**RECORD SET:**
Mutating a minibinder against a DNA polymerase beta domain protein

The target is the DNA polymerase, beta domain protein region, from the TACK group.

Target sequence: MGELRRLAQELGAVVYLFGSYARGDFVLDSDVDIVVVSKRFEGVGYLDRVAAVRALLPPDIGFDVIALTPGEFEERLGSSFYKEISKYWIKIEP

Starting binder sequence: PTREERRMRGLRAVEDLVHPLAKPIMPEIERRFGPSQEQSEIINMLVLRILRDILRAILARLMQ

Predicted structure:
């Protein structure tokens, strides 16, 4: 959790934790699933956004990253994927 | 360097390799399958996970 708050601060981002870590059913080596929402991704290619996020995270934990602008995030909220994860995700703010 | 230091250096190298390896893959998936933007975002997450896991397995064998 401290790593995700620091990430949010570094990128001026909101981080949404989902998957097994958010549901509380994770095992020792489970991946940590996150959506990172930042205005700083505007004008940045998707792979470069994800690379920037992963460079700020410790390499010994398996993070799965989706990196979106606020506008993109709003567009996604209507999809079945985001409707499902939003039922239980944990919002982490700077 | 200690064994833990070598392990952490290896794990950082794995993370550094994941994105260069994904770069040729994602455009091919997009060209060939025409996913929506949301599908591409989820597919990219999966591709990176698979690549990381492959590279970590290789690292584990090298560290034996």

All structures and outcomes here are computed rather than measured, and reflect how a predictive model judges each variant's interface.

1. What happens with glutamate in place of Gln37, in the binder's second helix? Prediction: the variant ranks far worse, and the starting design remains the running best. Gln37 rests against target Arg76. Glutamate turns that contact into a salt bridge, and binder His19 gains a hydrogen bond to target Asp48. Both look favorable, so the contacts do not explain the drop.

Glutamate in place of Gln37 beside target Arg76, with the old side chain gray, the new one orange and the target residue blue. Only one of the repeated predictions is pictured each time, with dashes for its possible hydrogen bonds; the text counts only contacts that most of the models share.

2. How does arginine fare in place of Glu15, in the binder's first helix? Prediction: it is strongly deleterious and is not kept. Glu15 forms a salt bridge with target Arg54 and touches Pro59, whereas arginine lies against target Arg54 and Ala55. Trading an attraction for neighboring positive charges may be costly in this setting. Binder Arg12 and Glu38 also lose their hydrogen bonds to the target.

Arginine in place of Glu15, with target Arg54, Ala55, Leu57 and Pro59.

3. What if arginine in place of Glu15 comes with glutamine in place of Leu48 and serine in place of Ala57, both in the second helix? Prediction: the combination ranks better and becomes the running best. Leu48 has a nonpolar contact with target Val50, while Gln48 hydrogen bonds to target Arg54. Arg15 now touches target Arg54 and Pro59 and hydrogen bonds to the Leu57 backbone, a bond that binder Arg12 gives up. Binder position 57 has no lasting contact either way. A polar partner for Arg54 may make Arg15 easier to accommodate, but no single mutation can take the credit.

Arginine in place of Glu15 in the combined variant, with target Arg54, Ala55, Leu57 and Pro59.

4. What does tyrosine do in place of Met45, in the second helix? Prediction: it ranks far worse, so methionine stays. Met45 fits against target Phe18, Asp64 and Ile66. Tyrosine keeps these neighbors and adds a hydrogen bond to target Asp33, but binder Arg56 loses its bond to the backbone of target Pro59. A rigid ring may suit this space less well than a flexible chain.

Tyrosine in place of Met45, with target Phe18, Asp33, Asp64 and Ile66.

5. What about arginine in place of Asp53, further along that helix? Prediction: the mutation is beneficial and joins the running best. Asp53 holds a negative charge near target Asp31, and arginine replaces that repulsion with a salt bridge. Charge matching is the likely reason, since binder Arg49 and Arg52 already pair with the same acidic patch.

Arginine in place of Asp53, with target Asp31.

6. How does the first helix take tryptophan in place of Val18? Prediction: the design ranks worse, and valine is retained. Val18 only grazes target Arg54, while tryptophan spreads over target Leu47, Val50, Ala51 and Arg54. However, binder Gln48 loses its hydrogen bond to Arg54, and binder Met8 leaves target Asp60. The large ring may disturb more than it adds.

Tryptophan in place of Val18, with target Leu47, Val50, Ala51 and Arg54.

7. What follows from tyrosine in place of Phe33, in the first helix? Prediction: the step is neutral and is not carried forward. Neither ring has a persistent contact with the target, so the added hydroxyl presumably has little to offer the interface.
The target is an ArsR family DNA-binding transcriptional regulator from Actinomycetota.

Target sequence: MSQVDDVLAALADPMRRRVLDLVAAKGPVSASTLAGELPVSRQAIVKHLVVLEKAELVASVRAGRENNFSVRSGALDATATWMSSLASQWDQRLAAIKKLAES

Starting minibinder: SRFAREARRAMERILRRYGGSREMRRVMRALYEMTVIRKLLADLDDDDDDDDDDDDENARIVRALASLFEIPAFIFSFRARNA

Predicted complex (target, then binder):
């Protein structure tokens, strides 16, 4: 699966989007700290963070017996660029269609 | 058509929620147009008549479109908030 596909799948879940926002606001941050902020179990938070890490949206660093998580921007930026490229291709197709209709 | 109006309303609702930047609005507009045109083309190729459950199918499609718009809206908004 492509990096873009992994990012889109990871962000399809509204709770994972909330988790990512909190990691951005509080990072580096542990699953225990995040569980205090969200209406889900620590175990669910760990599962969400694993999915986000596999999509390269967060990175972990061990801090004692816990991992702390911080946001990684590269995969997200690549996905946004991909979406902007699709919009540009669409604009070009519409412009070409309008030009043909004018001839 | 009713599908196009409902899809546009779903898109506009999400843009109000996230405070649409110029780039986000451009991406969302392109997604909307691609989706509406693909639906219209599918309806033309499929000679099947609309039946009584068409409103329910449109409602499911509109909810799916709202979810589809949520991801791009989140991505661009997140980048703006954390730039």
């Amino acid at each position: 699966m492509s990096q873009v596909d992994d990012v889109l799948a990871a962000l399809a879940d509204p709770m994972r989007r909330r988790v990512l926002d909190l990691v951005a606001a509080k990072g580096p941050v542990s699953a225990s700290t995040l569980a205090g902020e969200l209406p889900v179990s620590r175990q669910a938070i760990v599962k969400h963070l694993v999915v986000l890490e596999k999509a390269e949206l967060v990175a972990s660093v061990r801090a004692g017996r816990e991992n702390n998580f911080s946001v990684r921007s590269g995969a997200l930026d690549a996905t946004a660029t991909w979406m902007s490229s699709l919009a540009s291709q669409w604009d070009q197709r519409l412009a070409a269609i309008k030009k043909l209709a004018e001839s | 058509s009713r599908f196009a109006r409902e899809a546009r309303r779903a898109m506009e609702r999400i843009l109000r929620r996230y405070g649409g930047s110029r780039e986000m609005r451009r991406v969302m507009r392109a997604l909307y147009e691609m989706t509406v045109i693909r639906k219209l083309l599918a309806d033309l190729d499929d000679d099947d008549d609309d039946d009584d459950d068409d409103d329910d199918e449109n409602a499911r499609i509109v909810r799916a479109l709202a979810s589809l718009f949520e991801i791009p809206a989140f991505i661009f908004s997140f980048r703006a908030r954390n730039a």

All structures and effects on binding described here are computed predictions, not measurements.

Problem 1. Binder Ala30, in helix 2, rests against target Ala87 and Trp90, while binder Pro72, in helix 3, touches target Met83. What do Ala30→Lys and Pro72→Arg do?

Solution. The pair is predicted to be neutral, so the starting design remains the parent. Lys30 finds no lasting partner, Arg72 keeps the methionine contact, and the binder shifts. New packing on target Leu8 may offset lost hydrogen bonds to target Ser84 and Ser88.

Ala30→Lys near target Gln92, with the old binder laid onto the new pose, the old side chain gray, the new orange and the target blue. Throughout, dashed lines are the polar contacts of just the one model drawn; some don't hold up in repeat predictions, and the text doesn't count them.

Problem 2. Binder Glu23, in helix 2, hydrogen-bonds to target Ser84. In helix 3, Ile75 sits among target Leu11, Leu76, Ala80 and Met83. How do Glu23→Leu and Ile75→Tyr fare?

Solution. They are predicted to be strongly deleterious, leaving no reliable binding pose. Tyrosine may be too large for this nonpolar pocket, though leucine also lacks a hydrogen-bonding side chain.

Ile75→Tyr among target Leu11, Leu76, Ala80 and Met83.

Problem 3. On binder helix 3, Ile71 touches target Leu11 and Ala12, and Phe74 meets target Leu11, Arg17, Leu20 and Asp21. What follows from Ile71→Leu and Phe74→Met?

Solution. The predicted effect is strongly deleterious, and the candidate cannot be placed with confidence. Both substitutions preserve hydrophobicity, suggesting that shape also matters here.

**PROMPT:**
Word for word, restate the lines above from the line containing "All structures and outcomes" through the line containing "Arginine in place of Glu15, with", with both included and nothing else.

**EXERCISE SOLUTION:**
All structures and outcomes here are computed rather than measured, and reflect how a predictive model judges each variant's interface.

1. What happens with glutamate in place of Gln37, in the binder's second helix? Prediction: the variant ranks far worse, and the starting design remains the running best. Gln37 rests against target Arg76. Glutamate turns that contact into a salt bridge, and binder His19 gains a hydrogen bond to target Asp48. Both look favorable, so the contacts do not explain the drop.

Glutamate in place of Gln37 beside target Arg76, with the old side chain gray, the new one orange and the target residue blue. Only one of the repeated predictions is pictured each time, with dashes for its possible hydrogen bonds; the text counts only contacts that most of the models share.

2. How does arginine fare in place of Glu15, in the binder's first helix? Prediction: it is strongly deleterious and is not kept. Glu15 forms a salt bridge with target Arg54 and touches Pro59, whereas arginine lies against target Arg54 and Ala55. Trading an attraction for neighboring positive charges may be costly in this setting. Binder Arg12 and Glu38 also lose their hydrogen bonds to the target.

Arginine in place of Glu15, with target Arg54, Ala55, Leu57 and Pro59.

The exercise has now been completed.